GOAL OF THE EXERCISE
Write out again the lines from the line with "## M37E/Q68S" up to and including the line with "## N65S on the K30E/A39M/V40L background", exactly as they stand below, and skip any picture.

----

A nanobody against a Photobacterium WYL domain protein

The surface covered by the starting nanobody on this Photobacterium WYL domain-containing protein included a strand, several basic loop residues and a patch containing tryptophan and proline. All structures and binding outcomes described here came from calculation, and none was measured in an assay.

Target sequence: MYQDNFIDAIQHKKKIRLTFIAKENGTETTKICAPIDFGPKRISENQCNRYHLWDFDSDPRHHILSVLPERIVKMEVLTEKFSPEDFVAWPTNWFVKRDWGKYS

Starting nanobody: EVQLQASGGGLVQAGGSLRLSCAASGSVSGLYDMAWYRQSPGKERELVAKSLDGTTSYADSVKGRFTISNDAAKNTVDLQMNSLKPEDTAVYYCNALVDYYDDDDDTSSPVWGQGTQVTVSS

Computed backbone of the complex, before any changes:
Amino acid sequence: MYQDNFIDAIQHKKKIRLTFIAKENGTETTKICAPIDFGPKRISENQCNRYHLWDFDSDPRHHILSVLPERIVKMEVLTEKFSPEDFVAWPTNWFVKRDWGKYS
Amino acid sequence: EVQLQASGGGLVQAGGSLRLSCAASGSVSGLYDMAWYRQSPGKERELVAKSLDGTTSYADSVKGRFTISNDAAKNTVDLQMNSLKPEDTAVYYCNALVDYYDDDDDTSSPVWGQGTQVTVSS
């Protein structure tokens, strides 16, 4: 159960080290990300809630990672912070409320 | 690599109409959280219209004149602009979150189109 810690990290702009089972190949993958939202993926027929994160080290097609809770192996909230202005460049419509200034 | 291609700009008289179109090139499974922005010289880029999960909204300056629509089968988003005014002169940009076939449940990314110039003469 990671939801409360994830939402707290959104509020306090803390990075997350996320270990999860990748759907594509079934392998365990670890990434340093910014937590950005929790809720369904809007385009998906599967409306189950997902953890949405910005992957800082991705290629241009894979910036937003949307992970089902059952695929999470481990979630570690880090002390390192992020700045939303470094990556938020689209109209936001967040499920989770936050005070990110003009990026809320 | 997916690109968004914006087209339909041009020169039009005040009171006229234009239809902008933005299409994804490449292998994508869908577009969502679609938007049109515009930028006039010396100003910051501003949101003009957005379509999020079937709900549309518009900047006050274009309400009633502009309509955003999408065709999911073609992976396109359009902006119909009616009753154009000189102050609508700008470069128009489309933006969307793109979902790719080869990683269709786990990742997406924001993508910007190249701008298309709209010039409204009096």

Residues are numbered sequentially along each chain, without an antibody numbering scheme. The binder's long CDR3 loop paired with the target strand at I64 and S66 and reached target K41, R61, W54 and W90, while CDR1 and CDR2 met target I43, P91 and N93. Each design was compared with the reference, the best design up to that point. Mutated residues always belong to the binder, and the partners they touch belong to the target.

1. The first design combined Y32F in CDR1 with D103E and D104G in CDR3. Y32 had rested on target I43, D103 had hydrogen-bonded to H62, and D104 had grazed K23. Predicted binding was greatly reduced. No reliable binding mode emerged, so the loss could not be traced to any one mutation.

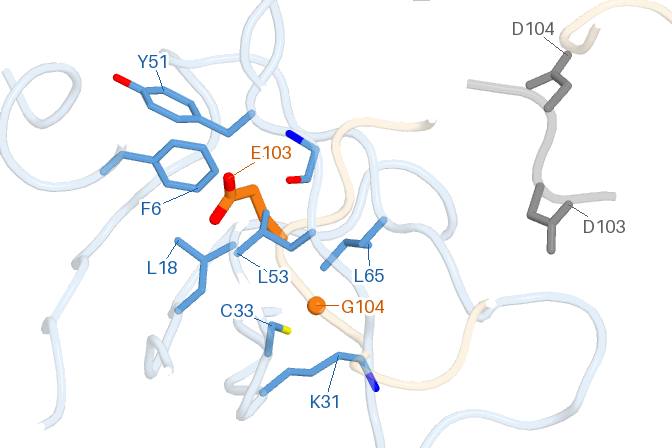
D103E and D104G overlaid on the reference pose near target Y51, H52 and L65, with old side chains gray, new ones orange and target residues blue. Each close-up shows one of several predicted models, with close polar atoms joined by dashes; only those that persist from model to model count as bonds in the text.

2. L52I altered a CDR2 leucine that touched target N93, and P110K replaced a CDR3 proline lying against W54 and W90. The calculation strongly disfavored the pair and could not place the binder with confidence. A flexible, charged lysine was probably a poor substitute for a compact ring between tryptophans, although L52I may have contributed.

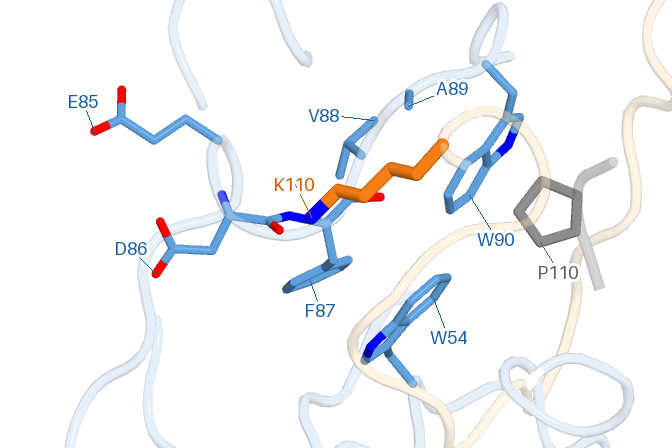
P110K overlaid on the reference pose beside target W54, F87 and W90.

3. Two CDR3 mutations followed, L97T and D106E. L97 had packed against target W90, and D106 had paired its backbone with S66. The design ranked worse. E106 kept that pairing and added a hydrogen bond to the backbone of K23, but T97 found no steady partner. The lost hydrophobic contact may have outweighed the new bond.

----

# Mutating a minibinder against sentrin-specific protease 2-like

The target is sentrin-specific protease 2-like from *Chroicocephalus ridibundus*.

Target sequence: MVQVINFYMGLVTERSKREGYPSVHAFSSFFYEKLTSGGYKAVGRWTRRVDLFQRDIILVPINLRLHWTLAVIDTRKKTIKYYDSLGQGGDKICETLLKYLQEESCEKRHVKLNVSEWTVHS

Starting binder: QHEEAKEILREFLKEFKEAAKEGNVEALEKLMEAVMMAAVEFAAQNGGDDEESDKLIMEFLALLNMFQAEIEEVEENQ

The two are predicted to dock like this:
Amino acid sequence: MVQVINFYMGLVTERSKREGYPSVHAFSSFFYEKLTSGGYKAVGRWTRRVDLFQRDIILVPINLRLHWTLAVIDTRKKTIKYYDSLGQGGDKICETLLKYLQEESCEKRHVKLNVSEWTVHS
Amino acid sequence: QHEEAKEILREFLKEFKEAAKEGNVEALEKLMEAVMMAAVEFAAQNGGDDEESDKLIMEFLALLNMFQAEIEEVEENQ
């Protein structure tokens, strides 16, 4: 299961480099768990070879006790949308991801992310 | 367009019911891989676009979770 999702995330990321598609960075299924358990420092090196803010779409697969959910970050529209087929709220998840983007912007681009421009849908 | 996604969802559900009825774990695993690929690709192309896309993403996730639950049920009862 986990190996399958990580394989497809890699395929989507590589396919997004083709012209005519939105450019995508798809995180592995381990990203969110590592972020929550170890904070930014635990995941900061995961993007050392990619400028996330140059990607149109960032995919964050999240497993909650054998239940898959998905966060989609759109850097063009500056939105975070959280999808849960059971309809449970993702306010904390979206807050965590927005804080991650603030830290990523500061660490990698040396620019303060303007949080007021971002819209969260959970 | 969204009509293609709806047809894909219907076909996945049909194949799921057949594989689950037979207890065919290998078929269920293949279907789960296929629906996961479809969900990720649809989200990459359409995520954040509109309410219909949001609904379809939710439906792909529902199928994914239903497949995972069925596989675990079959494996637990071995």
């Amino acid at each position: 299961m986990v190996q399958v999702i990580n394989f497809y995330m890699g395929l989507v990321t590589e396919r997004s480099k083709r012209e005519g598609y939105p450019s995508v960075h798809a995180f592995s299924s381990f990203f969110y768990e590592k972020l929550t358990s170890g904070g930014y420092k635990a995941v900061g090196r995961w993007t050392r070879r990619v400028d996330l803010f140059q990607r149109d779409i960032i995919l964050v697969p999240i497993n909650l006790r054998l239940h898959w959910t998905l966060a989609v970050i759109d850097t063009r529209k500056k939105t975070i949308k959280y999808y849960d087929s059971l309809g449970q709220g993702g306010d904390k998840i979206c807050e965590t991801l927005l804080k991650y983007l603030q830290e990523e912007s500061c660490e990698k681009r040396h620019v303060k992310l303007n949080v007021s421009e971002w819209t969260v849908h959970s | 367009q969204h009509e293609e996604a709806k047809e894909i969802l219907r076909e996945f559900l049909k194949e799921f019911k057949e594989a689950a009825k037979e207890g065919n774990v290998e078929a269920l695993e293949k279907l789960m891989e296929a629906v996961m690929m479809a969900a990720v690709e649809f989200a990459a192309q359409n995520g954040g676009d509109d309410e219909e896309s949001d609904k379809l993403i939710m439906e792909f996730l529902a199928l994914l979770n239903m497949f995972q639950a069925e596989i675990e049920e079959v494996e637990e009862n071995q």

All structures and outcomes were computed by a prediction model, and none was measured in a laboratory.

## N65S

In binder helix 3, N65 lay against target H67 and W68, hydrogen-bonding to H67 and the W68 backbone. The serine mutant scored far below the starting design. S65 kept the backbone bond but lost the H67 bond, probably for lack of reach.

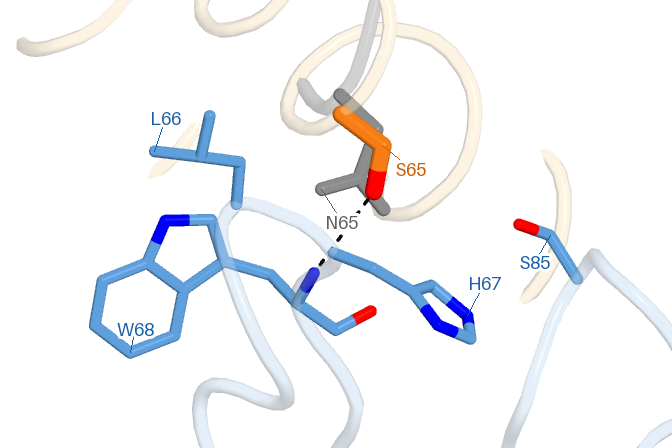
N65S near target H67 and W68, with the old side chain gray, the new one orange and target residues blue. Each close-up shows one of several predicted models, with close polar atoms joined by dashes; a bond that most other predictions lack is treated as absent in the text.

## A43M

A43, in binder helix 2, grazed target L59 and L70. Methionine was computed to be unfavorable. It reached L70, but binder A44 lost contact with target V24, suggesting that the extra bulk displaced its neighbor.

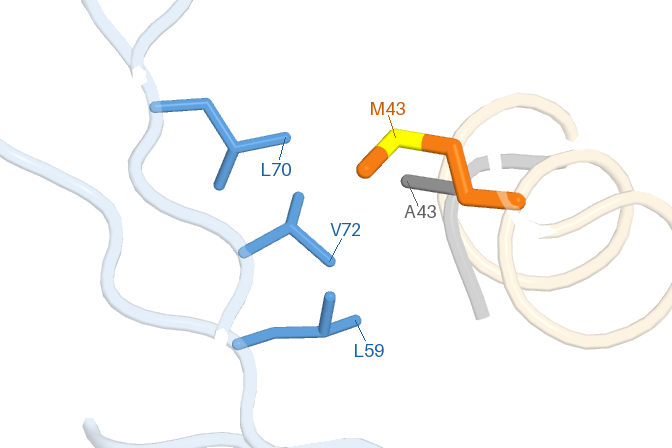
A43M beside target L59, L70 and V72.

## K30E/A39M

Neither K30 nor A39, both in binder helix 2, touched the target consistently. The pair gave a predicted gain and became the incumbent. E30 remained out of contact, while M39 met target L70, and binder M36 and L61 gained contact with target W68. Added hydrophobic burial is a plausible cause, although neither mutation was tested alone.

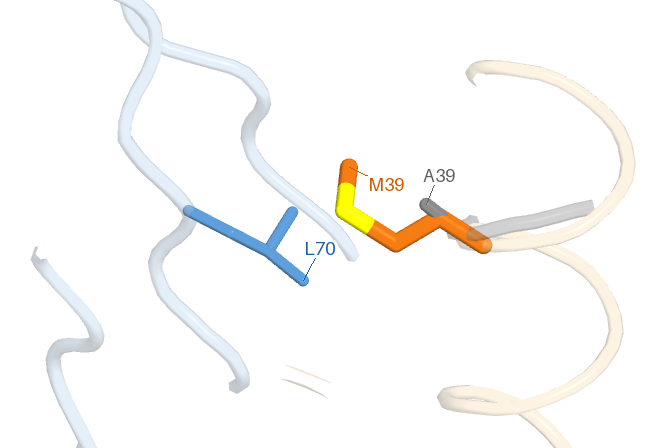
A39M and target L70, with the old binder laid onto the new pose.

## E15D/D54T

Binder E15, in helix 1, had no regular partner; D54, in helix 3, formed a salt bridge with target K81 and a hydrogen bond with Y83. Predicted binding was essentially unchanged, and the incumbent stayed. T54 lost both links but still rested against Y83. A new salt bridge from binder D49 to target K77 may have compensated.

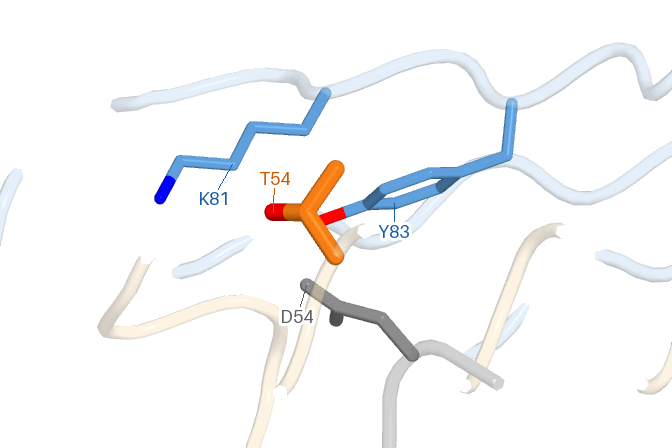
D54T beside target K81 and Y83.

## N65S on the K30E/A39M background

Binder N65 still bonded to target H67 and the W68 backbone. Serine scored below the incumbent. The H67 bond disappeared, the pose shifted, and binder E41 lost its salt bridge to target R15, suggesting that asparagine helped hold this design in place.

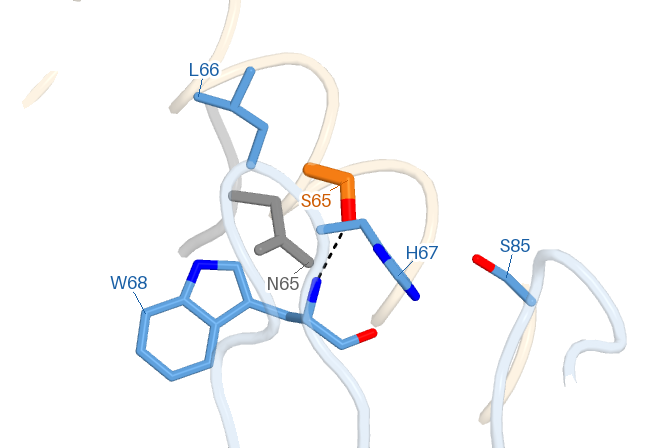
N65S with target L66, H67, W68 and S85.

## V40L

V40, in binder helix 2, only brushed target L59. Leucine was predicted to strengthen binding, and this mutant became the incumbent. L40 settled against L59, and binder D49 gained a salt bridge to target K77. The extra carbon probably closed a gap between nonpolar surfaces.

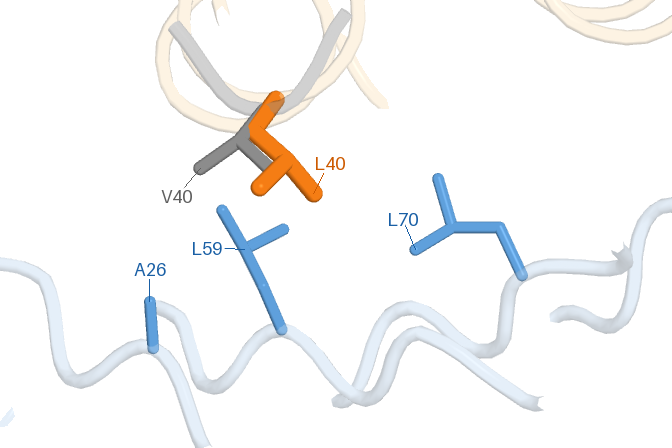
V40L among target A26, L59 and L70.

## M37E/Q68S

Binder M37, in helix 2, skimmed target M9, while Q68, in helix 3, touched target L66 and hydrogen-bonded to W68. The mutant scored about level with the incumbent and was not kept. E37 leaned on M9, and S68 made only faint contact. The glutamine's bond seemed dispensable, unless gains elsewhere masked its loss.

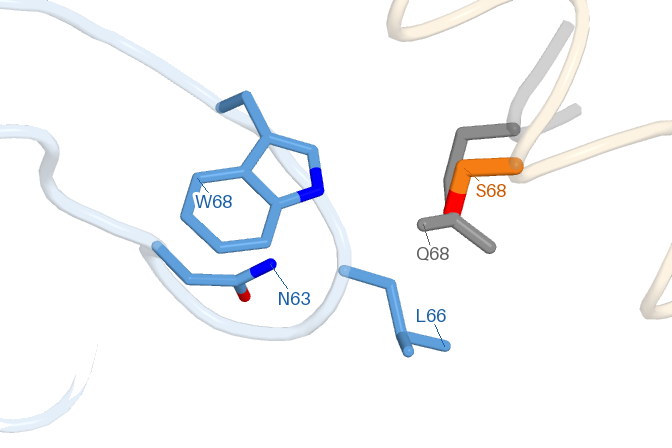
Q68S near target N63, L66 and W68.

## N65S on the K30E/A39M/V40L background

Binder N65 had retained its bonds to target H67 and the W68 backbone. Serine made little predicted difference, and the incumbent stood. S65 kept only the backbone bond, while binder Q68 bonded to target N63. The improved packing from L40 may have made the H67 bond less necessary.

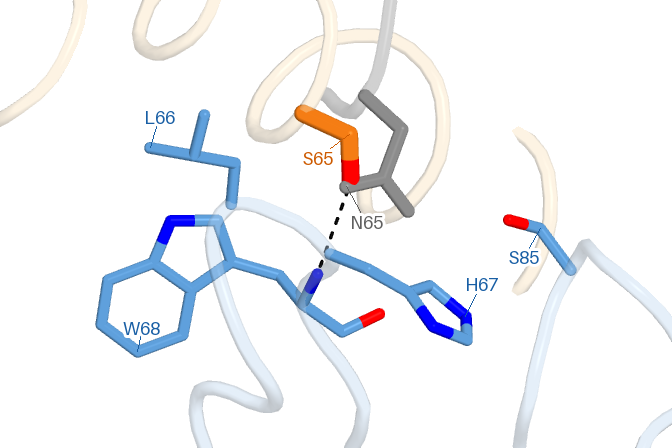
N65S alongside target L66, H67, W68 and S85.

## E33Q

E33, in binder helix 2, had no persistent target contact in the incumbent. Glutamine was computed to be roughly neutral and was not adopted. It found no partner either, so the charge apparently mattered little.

----

RESPONSE BELOW
## M37E/Q68S

Binder M37, in helix 2, skimmed target M9, while Q68, in helix 3, touched target L66 and hydrogen-bonded to W68. The mutant scored about level with the incumbent and was not kept. E37 leaned on M9, and S68 made only faint contact. The glutamine's bond seemed dispensable, unless gains elsewhere masked its loss.

Q68S near target N63, L66 and W68.

## N65S on the K30E/A39M/V40L background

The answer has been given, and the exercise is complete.